Recent acts of intimidation against media representatives specializing in corruption cases are undermining the efforts of President Volodymyr Zelensky's government to implement the increased transparency reforms expected by the European Union. The home of journalist Yurii Nikolov, known for his investigations into the Ukrainian Ministry of Defense, was visited by men dressed in military fatigues who insulted and threatened him on January 14. Two days later, the investigative media website Bihus.Info was targeted when a compromising video, intended to discredit its journalists, was circulated on an anonymous Telegram channel.
Ukrainian civil society immediately took up these cases, calling on the country's government to strongly condemn the attacks on the journalists. "We urge the law enforcement agencies to take into account the seriousness of the situation and quickly identify those involved in organizing these persecutions and attacks on journalists, and to hold them to account," said Mediarukh, an association of leading Ukrainian media.
On Wednesday, the SBU opened a criminal investigation into the wiretapping and hidden video recording of the Bihus.Info site, assuring that "the transparent and unhindered work of independent and professional media is an important condition for the development of Ukraine as a democratic state." That evening, at the end of a day devoted to the World Economic Forum in Davos, Zelensky stated that "any pressure on journalists [was] unacceptable."

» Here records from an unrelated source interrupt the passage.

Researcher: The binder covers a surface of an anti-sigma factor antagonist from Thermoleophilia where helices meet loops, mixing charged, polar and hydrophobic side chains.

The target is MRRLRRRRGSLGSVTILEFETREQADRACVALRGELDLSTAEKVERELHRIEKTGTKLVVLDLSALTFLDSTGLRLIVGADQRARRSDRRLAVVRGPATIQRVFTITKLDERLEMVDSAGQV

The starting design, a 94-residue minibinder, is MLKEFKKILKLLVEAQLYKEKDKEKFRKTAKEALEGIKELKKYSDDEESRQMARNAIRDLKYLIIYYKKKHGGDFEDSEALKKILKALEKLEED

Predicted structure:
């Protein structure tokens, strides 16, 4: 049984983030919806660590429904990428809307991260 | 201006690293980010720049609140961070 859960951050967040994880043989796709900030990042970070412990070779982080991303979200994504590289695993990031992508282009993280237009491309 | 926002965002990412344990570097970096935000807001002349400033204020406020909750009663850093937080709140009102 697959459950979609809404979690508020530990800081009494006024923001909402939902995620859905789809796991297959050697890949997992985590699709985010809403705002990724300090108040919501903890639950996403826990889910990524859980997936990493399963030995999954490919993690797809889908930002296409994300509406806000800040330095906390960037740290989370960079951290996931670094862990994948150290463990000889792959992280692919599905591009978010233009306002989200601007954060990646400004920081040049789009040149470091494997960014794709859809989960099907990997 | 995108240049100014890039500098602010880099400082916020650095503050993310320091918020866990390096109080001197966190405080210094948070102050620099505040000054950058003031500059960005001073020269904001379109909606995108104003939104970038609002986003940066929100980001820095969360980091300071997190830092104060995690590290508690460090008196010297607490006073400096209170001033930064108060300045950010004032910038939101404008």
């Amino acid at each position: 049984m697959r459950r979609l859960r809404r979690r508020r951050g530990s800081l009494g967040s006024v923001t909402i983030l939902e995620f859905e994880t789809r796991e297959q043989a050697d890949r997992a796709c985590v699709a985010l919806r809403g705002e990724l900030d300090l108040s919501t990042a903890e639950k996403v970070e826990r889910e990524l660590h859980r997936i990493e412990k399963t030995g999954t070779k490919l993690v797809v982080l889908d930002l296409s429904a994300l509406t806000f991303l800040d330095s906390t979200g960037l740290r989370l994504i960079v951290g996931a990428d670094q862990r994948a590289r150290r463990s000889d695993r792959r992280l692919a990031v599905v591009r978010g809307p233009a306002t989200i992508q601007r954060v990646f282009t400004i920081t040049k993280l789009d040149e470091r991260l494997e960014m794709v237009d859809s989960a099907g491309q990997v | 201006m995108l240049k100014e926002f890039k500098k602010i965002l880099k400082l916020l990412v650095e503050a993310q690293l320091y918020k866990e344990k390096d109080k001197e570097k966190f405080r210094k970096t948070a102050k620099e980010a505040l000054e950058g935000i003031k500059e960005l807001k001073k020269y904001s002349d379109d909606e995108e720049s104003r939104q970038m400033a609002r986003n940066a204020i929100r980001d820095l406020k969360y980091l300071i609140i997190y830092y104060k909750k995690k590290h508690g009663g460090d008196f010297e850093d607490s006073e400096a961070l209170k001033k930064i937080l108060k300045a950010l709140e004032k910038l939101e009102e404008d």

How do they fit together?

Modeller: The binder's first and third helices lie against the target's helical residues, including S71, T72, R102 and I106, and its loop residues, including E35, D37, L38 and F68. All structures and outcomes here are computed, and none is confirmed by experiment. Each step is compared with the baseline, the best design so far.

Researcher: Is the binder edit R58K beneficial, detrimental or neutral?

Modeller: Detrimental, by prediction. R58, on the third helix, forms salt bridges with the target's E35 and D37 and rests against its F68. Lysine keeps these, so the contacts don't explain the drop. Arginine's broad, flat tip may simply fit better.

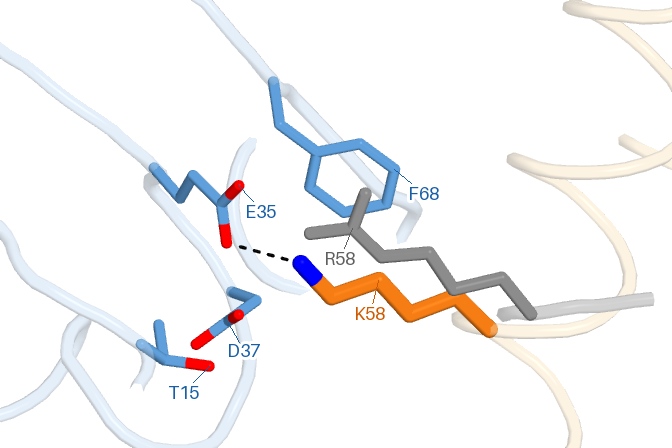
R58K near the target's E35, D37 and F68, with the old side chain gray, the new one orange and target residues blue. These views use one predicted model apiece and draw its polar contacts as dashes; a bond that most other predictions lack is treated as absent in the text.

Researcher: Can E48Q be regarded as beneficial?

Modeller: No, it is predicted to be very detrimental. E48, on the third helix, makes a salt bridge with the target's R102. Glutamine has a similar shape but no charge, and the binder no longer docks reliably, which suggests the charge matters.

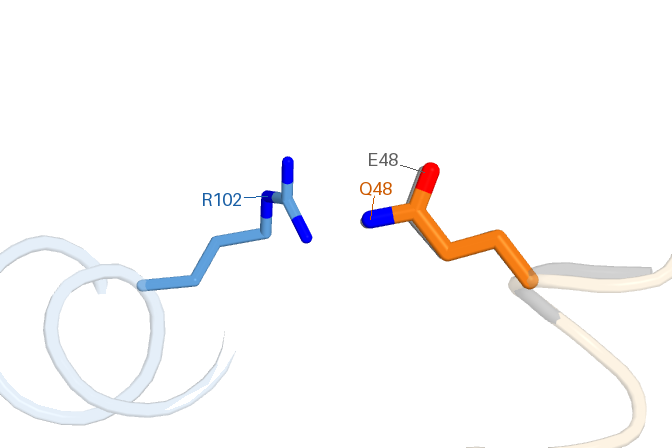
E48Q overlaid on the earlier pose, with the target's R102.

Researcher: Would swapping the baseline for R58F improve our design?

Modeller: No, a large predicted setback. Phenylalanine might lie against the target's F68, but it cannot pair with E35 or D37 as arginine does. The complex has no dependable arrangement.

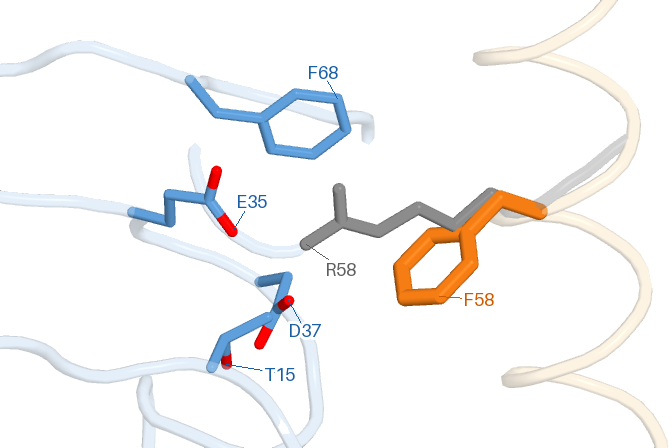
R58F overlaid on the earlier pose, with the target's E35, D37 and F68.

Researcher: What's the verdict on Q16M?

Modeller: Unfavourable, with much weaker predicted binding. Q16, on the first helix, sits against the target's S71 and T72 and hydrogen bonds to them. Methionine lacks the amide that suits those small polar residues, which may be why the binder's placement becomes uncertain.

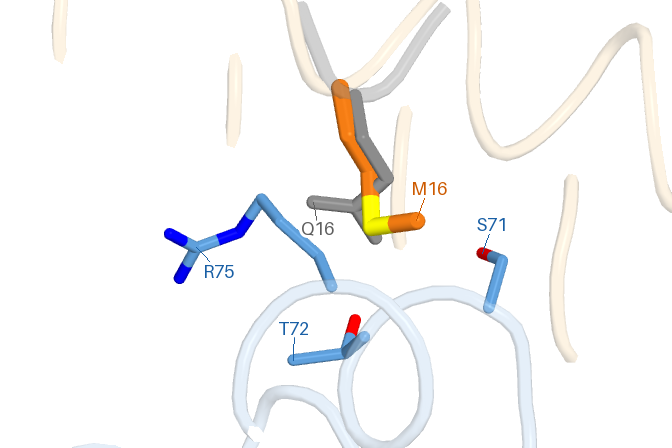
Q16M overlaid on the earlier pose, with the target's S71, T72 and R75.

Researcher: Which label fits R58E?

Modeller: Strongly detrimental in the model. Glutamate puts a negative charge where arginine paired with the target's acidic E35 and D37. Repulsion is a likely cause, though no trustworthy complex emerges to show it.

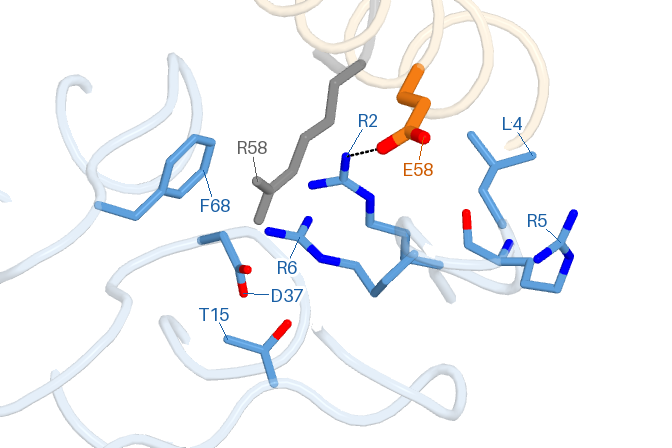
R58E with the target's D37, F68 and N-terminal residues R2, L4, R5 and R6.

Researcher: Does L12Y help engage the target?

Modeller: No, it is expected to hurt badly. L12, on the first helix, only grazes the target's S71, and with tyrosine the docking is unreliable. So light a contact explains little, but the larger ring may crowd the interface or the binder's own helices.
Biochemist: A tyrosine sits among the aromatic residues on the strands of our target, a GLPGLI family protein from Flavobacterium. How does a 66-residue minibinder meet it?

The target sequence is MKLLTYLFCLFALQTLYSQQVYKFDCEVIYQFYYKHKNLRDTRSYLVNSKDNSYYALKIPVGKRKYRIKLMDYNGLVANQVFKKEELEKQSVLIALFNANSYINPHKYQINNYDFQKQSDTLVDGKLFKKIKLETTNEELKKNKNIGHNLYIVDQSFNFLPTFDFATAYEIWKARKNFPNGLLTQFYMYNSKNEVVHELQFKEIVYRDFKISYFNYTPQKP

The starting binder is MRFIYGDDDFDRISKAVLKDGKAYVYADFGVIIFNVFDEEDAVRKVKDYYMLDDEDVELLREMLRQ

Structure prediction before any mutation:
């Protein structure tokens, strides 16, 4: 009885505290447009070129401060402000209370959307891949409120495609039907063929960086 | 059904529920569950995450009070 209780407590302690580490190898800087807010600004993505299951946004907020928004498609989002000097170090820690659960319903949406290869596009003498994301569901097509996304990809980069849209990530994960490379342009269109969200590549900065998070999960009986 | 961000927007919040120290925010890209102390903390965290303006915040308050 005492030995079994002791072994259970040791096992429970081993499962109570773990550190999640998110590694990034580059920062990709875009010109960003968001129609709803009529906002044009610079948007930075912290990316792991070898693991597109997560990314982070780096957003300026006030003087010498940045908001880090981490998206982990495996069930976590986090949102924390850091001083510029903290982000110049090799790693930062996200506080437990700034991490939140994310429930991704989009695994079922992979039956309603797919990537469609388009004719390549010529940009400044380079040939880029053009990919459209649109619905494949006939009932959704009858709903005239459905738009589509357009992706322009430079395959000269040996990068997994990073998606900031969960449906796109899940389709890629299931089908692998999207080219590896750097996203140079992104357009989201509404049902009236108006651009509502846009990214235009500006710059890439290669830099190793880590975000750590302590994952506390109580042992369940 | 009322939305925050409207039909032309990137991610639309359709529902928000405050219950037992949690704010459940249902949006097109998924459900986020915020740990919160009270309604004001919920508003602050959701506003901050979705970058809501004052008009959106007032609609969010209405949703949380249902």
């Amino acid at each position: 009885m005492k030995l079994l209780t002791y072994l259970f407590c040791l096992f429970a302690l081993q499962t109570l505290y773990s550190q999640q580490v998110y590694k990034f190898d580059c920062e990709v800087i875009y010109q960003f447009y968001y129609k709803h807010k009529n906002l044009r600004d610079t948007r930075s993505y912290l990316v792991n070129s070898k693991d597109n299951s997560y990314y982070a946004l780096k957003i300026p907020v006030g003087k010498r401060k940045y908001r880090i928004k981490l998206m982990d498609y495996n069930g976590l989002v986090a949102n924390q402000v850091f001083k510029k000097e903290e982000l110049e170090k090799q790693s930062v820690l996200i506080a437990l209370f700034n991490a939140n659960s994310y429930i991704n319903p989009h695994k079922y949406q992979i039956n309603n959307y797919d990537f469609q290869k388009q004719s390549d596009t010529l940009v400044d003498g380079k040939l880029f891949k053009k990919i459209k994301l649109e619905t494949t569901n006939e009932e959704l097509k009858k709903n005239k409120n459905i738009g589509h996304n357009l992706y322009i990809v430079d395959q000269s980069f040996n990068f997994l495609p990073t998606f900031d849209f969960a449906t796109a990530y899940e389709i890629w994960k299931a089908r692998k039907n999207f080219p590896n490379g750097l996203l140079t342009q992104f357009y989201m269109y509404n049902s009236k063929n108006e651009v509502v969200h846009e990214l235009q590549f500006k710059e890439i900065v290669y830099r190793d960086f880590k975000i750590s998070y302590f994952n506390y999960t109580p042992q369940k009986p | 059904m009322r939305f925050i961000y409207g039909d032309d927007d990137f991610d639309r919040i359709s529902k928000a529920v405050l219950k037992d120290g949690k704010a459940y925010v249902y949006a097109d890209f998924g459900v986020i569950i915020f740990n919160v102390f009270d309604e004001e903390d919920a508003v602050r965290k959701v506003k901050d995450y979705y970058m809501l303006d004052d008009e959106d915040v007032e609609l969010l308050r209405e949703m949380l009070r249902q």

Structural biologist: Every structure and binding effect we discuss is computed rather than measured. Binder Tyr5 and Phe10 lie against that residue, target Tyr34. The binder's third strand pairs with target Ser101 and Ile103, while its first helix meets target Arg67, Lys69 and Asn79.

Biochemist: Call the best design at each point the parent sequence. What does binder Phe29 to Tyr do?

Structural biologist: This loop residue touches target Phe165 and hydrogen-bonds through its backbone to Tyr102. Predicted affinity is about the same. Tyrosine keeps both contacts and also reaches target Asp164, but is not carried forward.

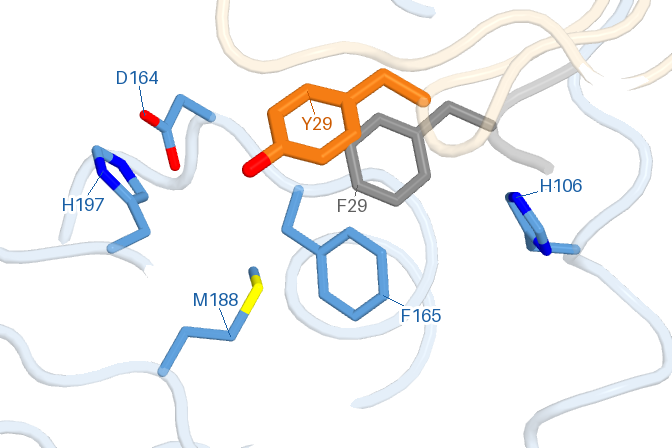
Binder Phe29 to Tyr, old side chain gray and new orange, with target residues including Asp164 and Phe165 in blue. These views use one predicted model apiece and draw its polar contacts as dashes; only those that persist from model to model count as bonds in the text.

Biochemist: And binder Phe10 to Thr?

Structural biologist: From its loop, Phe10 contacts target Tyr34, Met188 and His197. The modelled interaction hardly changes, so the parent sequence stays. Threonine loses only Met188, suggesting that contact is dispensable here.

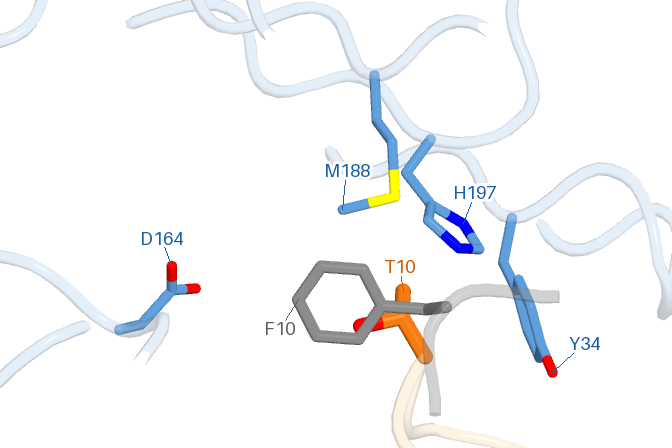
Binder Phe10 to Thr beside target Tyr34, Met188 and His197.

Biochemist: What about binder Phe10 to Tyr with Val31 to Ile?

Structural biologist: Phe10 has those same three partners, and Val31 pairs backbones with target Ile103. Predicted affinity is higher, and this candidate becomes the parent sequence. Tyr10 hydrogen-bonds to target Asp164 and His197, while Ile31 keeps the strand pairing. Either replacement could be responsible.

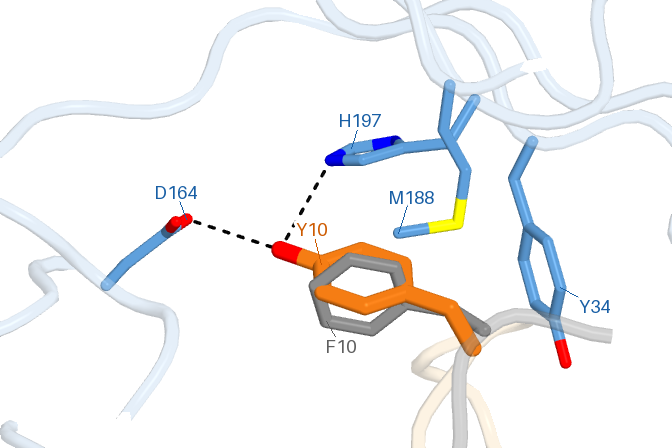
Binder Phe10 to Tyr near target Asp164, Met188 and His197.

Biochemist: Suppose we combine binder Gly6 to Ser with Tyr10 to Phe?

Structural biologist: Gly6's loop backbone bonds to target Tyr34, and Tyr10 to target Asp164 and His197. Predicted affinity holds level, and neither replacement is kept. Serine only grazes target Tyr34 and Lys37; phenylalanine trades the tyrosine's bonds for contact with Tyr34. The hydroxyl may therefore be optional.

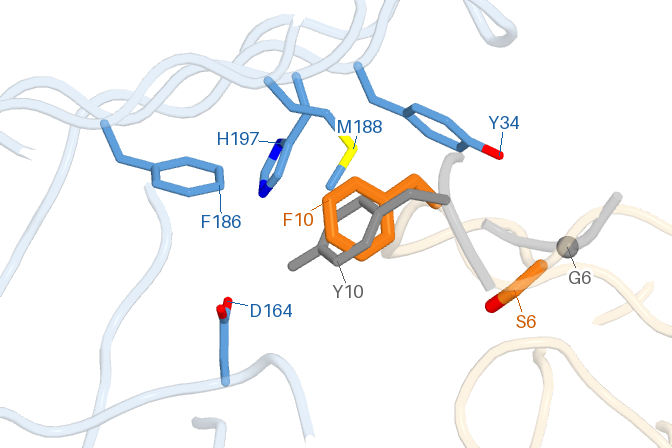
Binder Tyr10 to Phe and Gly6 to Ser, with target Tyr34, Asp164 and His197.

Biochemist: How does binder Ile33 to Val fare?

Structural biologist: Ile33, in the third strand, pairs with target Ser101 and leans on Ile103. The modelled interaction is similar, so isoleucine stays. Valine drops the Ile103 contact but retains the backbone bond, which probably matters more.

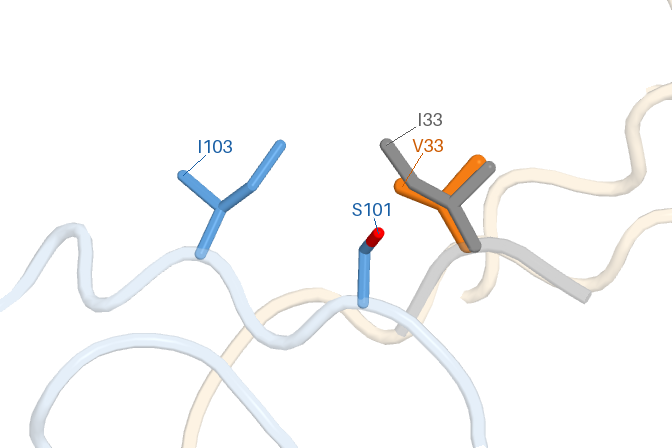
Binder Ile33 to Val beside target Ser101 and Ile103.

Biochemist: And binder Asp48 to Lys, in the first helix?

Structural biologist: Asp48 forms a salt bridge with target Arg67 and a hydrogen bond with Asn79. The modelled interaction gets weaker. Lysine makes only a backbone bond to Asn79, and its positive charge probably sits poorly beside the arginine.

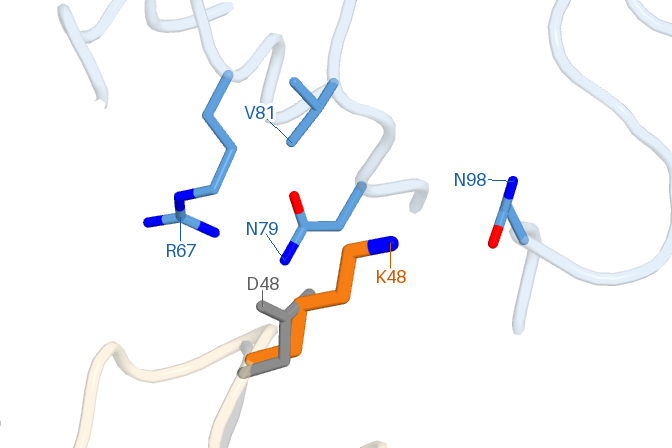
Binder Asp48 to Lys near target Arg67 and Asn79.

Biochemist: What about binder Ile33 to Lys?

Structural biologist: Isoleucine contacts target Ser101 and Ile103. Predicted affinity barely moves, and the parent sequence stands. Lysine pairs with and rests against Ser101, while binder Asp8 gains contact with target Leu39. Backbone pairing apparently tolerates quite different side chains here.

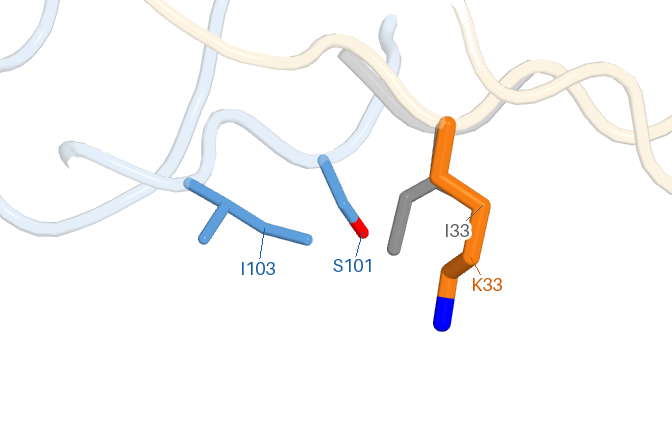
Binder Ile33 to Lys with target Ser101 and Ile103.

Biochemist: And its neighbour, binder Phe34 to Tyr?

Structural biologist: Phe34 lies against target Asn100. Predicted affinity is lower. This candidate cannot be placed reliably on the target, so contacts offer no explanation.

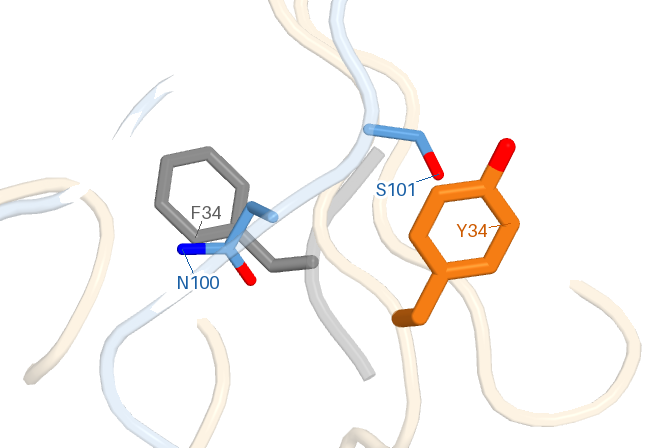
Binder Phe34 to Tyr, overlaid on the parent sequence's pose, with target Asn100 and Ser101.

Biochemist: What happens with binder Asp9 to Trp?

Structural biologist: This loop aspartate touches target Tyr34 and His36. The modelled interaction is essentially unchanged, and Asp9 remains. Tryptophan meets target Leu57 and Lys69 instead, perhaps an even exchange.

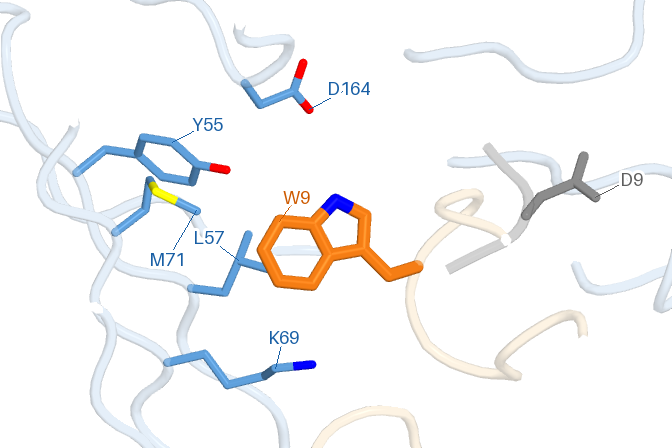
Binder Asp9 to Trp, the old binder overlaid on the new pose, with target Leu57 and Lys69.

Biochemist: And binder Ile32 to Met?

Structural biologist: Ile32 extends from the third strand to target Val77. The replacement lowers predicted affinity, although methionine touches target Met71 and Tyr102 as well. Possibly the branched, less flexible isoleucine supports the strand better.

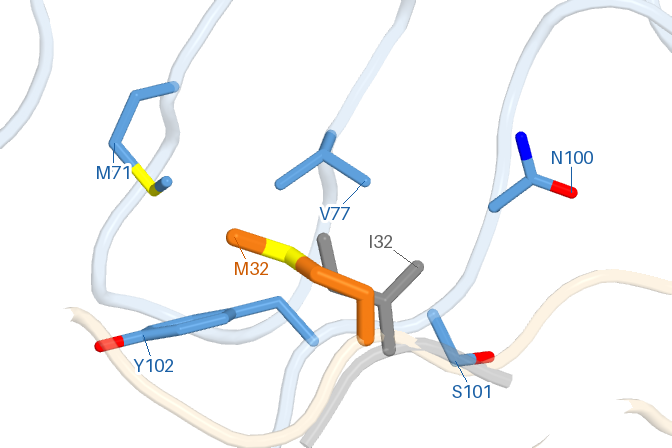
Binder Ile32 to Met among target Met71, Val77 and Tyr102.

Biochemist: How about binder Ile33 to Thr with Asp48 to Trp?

This double affair, which triggered a major scandal in the country, began on Sunday when men dressed as soldiers showed up at Nikolov's home. The author of an investigation that caused an upheaval in the Ministry of Defense, was not at home when the men tried to break in. It was his elderly mother who called to tell him that they were trying to open the door while shouting his name. On his return, the journalist found papers inscribed with the words "provocateur" and "Kremlin's whore."
Two days later, a video posted on an anonymous Telegram channel showed employees of Bihus.Info taking drugs in a hotel complex on the outskirts of Kyiv on New Year's Eve. Snippets of telephone conversations were also broadcast. According to the editor-in-chief of the website specializing in corruption, this is proof that the company's employees had been bugged for at least a year. "This is systematic, long-term surveillance and harassment aimed at discrediting the team's work," said Maksym Opanasenko in an interview with the media nv.ua.